2. The high-efficiency energy-saving forklift lithium battery as claimed in claim 1, wherein: the surface of battery (1) is kept away from in mount (413) is connected with two connecting blocks (405), two spacing hole (411) have all been seted up on the surface of connecting block (405).

3. The high-efficiency energy-saving forklift lithium battery as claimed in claim 1, wherein: the surface of the rotating rod (408) is fixedly connected with two sleeves (412), the inner walls of the sleeves (412) are connected with a limiting rod (410) in a sliding mode, a first spring (409) is sleeved on the surface of the limiting rod (410), and the first spring (409) is fixedly connected between the bottom wall of the sleeve (412) and the limiting rod (410).
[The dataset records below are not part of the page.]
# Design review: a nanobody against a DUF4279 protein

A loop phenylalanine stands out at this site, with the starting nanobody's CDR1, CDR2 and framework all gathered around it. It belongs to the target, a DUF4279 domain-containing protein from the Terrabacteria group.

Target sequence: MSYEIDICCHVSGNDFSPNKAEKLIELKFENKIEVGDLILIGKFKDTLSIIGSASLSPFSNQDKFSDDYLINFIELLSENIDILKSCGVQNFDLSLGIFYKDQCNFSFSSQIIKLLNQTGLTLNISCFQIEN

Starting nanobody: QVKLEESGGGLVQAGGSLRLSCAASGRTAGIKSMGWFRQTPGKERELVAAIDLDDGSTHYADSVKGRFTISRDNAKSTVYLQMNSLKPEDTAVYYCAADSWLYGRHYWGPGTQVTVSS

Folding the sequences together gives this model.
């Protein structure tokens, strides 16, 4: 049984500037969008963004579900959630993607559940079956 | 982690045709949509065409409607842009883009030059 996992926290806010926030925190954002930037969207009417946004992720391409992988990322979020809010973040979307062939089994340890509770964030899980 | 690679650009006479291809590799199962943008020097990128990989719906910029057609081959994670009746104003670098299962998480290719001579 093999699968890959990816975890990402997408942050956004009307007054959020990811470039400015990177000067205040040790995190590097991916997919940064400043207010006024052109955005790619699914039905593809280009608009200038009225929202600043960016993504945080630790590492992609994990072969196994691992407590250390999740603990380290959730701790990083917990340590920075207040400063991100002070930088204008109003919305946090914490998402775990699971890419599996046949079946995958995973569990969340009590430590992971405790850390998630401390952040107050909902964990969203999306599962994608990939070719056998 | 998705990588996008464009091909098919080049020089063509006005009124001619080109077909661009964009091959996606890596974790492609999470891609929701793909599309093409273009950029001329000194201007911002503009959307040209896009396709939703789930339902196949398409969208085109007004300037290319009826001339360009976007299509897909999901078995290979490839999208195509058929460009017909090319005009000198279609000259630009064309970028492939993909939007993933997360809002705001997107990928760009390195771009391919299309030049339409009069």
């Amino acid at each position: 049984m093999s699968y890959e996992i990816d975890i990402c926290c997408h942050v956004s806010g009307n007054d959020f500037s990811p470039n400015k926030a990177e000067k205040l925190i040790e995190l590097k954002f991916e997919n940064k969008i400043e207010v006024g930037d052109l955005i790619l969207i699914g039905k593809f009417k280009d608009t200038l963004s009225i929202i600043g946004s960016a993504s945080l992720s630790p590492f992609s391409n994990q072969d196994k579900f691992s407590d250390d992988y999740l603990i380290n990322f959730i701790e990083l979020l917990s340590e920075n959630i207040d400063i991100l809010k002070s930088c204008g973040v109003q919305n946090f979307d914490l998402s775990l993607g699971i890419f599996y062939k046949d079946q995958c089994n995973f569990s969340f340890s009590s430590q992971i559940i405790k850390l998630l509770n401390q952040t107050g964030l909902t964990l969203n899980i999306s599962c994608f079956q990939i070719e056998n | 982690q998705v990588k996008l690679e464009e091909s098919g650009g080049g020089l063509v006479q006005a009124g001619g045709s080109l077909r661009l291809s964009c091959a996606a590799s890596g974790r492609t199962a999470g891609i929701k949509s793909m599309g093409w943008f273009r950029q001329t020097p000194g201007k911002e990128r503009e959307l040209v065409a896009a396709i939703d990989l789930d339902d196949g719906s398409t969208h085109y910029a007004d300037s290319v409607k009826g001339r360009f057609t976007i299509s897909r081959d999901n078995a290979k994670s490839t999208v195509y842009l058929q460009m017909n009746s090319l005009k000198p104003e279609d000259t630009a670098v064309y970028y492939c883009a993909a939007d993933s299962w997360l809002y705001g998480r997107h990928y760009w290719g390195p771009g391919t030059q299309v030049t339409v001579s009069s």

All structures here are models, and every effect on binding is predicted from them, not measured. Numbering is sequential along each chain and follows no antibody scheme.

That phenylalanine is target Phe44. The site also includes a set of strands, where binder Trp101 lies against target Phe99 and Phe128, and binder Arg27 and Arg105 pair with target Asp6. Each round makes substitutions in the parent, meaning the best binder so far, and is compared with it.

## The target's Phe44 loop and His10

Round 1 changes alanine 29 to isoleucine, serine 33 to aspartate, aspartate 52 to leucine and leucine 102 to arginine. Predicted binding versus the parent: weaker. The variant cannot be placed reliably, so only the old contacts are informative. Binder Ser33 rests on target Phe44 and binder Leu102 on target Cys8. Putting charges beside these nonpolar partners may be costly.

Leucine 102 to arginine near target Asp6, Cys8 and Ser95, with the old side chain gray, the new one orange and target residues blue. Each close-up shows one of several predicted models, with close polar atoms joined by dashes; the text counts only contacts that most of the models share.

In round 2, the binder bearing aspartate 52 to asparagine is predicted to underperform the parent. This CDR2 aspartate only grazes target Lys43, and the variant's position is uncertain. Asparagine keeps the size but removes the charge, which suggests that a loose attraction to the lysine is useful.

4. The high-efficiency energy-saving forklift lithium battery as claimed in claim 2, wherein: the surface of the connecting block (405) is fixedly connected with a connecting plate (404), elastic sheets (402) are fixedly connected to the two sides of the connecting plate (404), the elastic sheets (402) are close to the surface of the connecting block (405) and are fixedly connected with inserting blocks (403), and the inserting blocks (403) are connected to the inner wall of the limiting hole (411) in a sliding mode.

5. The high-efficiency energy-saving forklift lithium battery as claimed in claim 1, wherein: the inner wall of spiral shell section of thick bamboo (3) is equipped with auxiliary device (5), auxiliary device (5) are including solid fixed cylinder (55), gu fixed cylinder (55) fixed connection is in the inner wall of battery (1), the diapire fixedly connected with slide bar (53) of solid fixed cylinder (55), the surperficial sliding connection of slide bar (53) has solid fixed cylinder (55), and big round hole has been seted up to the diapire of circular cylinder (52).
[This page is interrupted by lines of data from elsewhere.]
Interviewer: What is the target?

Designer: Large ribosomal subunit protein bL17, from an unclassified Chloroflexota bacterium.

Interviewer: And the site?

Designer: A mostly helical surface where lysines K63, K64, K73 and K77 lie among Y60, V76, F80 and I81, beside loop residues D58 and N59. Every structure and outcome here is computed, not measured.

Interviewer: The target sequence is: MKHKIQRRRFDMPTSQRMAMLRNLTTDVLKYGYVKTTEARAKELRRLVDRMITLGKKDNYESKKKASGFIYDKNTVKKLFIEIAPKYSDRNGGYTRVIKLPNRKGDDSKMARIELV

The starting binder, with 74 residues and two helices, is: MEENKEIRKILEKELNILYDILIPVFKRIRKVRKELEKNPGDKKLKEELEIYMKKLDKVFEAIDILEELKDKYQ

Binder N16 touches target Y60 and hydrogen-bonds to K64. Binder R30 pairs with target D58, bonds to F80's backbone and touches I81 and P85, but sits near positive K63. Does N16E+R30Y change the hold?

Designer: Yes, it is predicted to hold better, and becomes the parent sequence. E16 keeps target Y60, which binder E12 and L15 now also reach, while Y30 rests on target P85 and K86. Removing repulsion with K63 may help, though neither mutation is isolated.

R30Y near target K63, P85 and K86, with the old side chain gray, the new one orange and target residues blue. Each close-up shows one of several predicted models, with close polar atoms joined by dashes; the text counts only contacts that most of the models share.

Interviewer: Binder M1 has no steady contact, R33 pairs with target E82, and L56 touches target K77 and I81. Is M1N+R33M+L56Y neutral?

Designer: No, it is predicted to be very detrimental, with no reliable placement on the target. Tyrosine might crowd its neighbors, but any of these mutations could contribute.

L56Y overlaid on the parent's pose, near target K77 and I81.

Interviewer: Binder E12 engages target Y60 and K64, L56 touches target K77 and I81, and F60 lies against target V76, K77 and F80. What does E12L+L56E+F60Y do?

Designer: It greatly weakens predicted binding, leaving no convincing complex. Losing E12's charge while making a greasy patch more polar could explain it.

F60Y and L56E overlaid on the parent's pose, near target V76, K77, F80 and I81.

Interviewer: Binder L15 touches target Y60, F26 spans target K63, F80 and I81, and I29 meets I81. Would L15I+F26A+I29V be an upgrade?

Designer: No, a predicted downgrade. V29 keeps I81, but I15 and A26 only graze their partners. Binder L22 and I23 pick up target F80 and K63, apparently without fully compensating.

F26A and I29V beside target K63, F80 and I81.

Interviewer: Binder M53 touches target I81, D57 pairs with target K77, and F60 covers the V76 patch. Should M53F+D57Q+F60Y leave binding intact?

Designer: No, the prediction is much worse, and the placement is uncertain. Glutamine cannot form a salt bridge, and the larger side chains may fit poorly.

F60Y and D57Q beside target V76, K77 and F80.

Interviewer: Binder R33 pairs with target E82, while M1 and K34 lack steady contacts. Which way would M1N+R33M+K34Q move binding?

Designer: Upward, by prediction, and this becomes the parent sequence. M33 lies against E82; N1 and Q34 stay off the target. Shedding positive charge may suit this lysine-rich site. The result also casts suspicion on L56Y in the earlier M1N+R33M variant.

6. The high-efficiency energy-saving forklift lithium battery as claimed in claim 5, wherein: the surface of the sliding rod (53) is sleeved with a second spring (54), the second spring (54) is fixedly connected between the round barrel (52) and the fixed barrel (55), one end, far away from the storage battery (1), of the spiral barrel (3) is provided with a limiting groove, the inner wall of the limiting groove is in sliding connection with the round barrel (52), and a rubber pad (51) is clamped between the rotary cap (2) and the round barrel (52).